»»

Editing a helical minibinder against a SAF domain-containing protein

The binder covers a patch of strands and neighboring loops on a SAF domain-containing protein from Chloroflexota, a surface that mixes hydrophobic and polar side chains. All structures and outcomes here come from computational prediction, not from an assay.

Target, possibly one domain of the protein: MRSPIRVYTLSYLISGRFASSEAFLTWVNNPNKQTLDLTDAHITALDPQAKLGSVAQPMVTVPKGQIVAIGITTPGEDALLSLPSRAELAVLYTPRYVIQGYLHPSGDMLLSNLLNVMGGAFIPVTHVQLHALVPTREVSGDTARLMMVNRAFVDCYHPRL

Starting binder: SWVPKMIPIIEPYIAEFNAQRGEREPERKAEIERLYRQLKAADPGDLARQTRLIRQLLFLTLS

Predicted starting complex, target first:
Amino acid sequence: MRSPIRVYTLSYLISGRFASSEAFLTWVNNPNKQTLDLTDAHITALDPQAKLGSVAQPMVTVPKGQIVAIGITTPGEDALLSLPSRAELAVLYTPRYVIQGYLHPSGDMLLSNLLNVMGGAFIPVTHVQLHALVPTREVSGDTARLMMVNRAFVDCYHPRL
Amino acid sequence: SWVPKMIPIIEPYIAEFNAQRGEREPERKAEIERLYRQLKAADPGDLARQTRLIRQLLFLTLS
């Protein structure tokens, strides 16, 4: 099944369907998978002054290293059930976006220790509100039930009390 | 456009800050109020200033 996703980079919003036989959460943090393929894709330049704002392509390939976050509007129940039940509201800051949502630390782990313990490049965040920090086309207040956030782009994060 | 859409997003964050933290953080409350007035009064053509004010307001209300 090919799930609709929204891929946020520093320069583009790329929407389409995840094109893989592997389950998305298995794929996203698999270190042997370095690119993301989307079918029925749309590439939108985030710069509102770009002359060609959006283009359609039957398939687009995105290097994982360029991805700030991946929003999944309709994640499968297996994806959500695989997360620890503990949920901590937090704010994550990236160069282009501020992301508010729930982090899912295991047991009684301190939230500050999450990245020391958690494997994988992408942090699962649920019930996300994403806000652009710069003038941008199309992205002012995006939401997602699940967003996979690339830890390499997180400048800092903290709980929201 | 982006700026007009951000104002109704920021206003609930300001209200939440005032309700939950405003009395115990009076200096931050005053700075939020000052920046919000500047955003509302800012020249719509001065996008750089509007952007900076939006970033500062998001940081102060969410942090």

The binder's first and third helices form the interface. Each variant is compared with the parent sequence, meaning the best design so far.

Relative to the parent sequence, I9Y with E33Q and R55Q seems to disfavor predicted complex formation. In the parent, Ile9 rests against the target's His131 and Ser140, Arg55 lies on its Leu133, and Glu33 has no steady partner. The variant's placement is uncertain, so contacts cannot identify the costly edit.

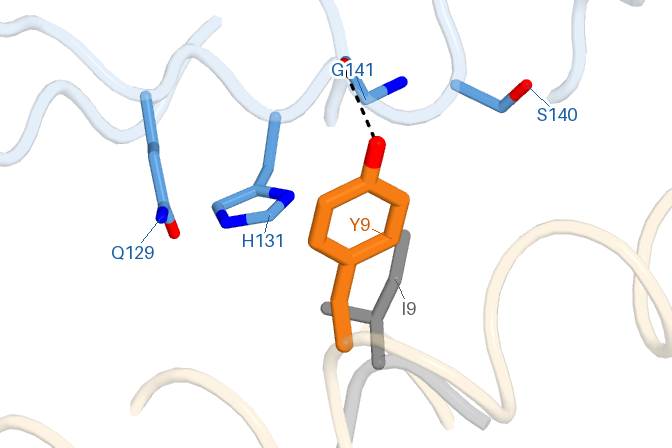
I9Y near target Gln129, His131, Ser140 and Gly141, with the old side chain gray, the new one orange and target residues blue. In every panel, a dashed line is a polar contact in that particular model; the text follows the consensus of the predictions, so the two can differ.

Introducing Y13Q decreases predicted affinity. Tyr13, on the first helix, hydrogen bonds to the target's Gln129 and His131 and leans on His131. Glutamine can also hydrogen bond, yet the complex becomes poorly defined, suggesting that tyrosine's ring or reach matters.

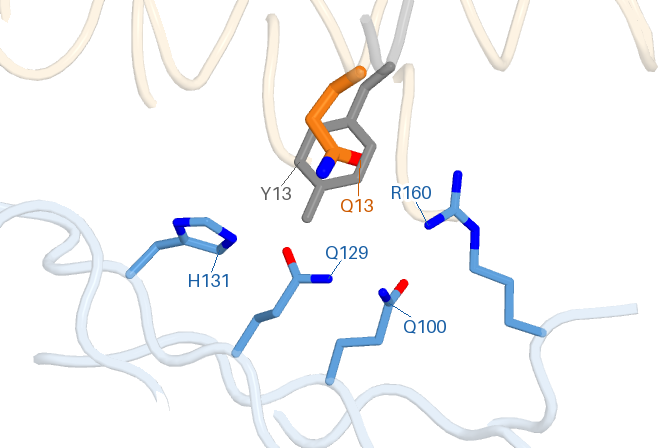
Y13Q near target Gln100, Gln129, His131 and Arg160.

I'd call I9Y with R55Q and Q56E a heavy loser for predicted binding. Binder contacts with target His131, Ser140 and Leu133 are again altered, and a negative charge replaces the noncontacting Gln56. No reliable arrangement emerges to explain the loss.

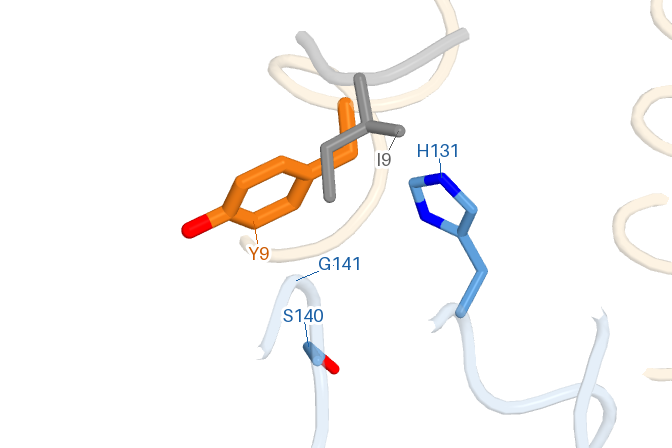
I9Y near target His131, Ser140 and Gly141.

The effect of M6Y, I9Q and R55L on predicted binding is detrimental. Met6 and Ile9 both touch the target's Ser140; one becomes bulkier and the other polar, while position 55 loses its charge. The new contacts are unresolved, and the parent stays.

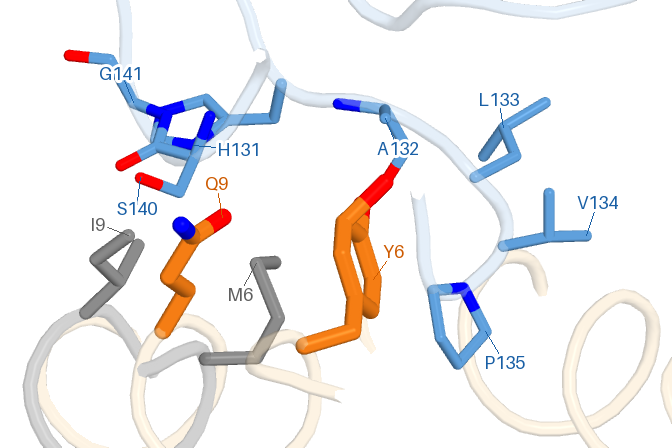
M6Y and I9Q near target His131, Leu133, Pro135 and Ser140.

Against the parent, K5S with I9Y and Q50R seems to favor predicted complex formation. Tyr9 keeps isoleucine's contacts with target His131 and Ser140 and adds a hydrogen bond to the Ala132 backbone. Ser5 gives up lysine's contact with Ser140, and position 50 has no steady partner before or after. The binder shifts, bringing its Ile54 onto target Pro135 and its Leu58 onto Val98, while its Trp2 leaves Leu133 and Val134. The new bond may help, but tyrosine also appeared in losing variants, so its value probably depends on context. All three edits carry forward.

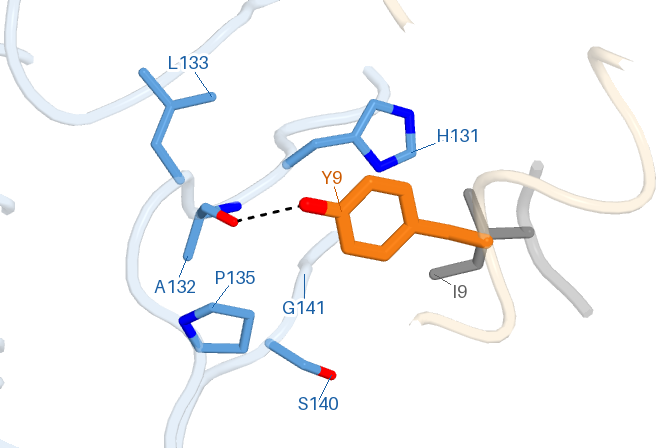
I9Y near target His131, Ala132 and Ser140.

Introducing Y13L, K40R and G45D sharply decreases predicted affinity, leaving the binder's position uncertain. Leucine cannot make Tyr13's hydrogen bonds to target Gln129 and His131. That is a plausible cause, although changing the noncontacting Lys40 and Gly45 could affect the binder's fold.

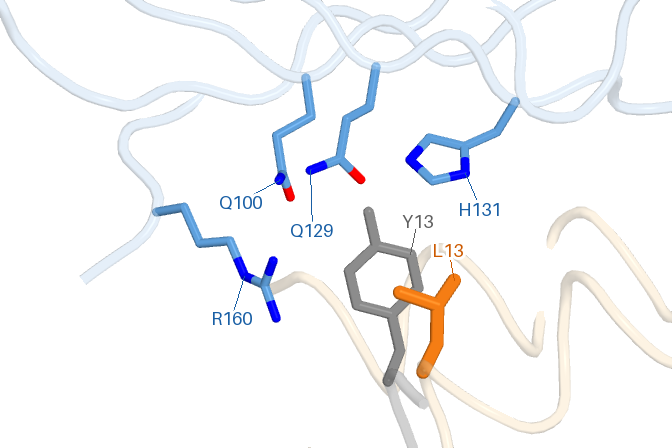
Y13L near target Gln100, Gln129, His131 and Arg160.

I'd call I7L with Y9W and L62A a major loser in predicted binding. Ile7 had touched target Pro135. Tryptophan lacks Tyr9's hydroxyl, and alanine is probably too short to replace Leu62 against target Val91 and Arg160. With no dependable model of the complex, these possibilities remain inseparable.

««

- [Task brief] What is wanted is the line containing "Y13L near target" and every line after it through the last line of the entries, printed exactly.

- [Result below]
Y13L near target Gln100, Gln129, His131 and Arg160.

I'd call I7L with Y9W and L62A a major loser in predicted binding. Ile7 had touched target Pro135. Tryptophan lacks Tyr9's hydroxyl, and alanine is probably too short to replace Leu62 against target Val91 and Arg160. With no dependable model of the complex, these possibilities remain inseparable.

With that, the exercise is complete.